Valença, anos iniciais da década de 1990. A MTV Brasil por
um breve período pegou como canal aberto, clipes e mais clipes iluminavam a
televisão desacostumada com tantos ritmos e imagens. O rock Brasil de 1980 –
que eu tanto amava – começava a se perder no mais do mesmo: após o álbum noise “Tudo
ao mesmo tempo agora”, Arnaldo Antunes saía dos Titãs deixando-a com a lacuna
da poesia neoconcreta que o ex-integrante imprimia no som da banda paulista; a
Legião Urbana tentava dar a volta por cima, descobrindo o Brasil, após a fase
extremamente melancólica do quinto álbum; o Capital Inicial fazia a rota “Kamikaze”
em busca de “Eletricidade”, mas o vocalista Dinho já indicava anseios de novos
rumos (mais tarde, ele deixaria a banda e nem o Capital nem o Dinho se
destacariam por um tempo); o Ultraje a Rigor e o Ira! tentavam manter o fôlego,
o rock gaúcho persistia, mas quase nada de novo e/ou renovador surgia com
destaque na mídia (só o manguebeat, liderado por Chico Science, com o tempo, tiraria
do ócio criativo a nossa música brasileira). E o rock internacional rastejava
entre velhos nomes, extremamente ofuscado pela axé music, o sertanejo e o
pagode, nas rádios nacionais (no caso, a Rádio Alternativa Sul FM, que
bloqueava o sinal de todas as outras FMs e censurava canções do rock 80, como “Bichinhos
Escrotos”, etc). De repente, “Smells Like Teen Spirit”, Nirvana, revolta
niilista, grunge, uau... que porra é essa? Uma nova expectativa com
pouquíssimas expectativas, a desesperança com muita energia, ironia e lirismo;
um som pra desabafar e desabar os (e com os) quadros estáticos de uma década
que perdera, no final da década anterior, um muro visível em Berlim e ganhara
outros mil muros invisíveis de desigualdade entre as pessoas do mundo. A
agitação desesperançada de Nirvana parecia um remédio para cada concreto
secreto que a nova era socava no sonho da juventude perdida ao buscar as
alturas dos sonhos nas escadas sem degraus da década de 1990 (muita liberdade e
nenhuma opinião, culto às múltiplas vontades sem nenhuma opção). E a revolta
contra esse nada implantado como se fosse tudo vinha do lirismo ácido e da voz
rouca do louco líder da banda Nirvana, Kurt Cobain. Mas Kurt nunca admirou ser
admirado, atirou versos profundos e furiosos contra o mundo, mas seu potencial
lírico e destruidor não só derrubou convenções; com a ajuda das drogas e de uma
consciência implacável de que a chama do efêmero apagava tudo aos poucos, Kurt
derrubou Kurt e seu suicídio, sua morte permaneceria viva na cabeça de todo
jovem perdido da década de 1990. Não havia mais comprimidos para os tímpanos,
não havia mais fuga pra todo vazio, Kurt Cobain estava morto e a falta de sonhos
novos novamente nos acordou. Desde então, essa insônia dos fins da década de
1990 até essas trevas coloridas das décadas seguintes, cheias de sorrisos
cretinos, preocupações histéricas, conselhos enfadonhos e filosofia barata –
ninguém mais cuspiu nas câmeras da Globo com tanta espontaneidade, ninguém mais
inventou mil infâncias falsas com o mesmo sorriso triste e entediado, ninguém
mais soube expressar a desesperança com tanto brilho louco no olhar.

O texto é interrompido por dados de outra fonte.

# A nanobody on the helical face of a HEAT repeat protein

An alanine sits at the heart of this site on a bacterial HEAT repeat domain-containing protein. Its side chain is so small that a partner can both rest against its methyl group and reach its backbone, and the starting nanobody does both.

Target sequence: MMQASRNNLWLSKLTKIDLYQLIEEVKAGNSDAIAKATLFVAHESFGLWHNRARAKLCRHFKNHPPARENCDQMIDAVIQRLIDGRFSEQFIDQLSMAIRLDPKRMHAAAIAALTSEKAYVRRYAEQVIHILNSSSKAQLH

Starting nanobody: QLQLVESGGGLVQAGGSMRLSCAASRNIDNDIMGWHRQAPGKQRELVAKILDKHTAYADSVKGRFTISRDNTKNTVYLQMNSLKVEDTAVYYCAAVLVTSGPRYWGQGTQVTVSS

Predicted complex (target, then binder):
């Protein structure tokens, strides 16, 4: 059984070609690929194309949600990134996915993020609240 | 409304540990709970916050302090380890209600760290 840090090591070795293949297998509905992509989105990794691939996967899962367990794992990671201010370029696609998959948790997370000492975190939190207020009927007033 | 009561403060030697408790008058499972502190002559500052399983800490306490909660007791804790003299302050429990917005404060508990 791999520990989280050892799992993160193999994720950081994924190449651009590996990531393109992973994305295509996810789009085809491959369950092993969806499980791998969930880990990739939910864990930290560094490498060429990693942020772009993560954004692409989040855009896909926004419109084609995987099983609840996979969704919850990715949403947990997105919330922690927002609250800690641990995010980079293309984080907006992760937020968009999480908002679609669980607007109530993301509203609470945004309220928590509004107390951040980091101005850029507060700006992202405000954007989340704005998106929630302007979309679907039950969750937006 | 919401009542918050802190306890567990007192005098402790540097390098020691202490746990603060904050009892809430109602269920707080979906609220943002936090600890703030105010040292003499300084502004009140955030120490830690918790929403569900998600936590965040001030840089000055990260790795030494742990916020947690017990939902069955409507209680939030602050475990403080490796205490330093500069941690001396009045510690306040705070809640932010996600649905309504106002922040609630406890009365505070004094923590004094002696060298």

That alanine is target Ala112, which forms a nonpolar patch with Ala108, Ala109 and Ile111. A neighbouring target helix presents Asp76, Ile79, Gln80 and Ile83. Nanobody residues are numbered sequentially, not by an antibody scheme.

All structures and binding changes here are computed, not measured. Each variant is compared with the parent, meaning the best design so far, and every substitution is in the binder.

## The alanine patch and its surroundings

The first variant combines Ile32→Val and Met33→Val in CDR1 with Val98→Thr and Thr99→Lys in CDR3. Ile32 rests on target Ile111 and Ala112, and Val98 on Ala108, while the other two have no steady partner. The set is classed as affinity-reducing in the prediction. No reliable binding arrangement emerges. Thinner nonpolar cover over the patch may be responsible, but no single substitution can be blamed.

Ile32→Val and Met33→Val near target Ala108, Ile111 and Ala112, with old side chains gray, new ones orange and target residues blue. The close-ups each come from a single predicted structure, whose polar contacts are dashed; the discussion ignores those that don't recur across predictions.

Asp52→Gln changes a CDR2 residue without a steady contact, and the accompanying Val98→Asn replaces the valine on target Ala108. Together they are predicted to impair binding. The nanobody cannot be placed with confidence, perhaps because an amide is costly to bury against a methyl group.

Esta postagem de hoje é para Kurt Cobain e faz parte do
tributo que o Sarau Solidões Coletivas fará a ele e à banda grunge valenciana
Sotton, no evento “Grade Cultural”, nesta sexta-feira, dia 17 de janeiro, às
19h, na Praça da Bandeira, no centro de Valença/RJ.
Só... em tom grunge
Era só um menino
só
no meio do nada
perdido
consigo mesmo.
Era só
e mal acompanhado
pelos próprios pensamentos.
Dentro do cano
da arma carregada
um gênio seu
lhe prometeu três desejos:
o alívio sem alívio,
o virar de página
de um livro
que ele não escreveu
e a manutenção da vela
que não se apaga
nem depois do sopro
de adeus...
Então a bala solitária
encontrou o menino
que não se sentiu sozinho,
apesar das pólvoras de tristeza
no infinito,
apesar do fim de todo sorriso
aflito,
apesar de continuar só...
E esse tom Grunge continua impregnado nas estruturas de quem nasceu nessa década!A acidez do Kurt continua libertando demônios internos de muitos!!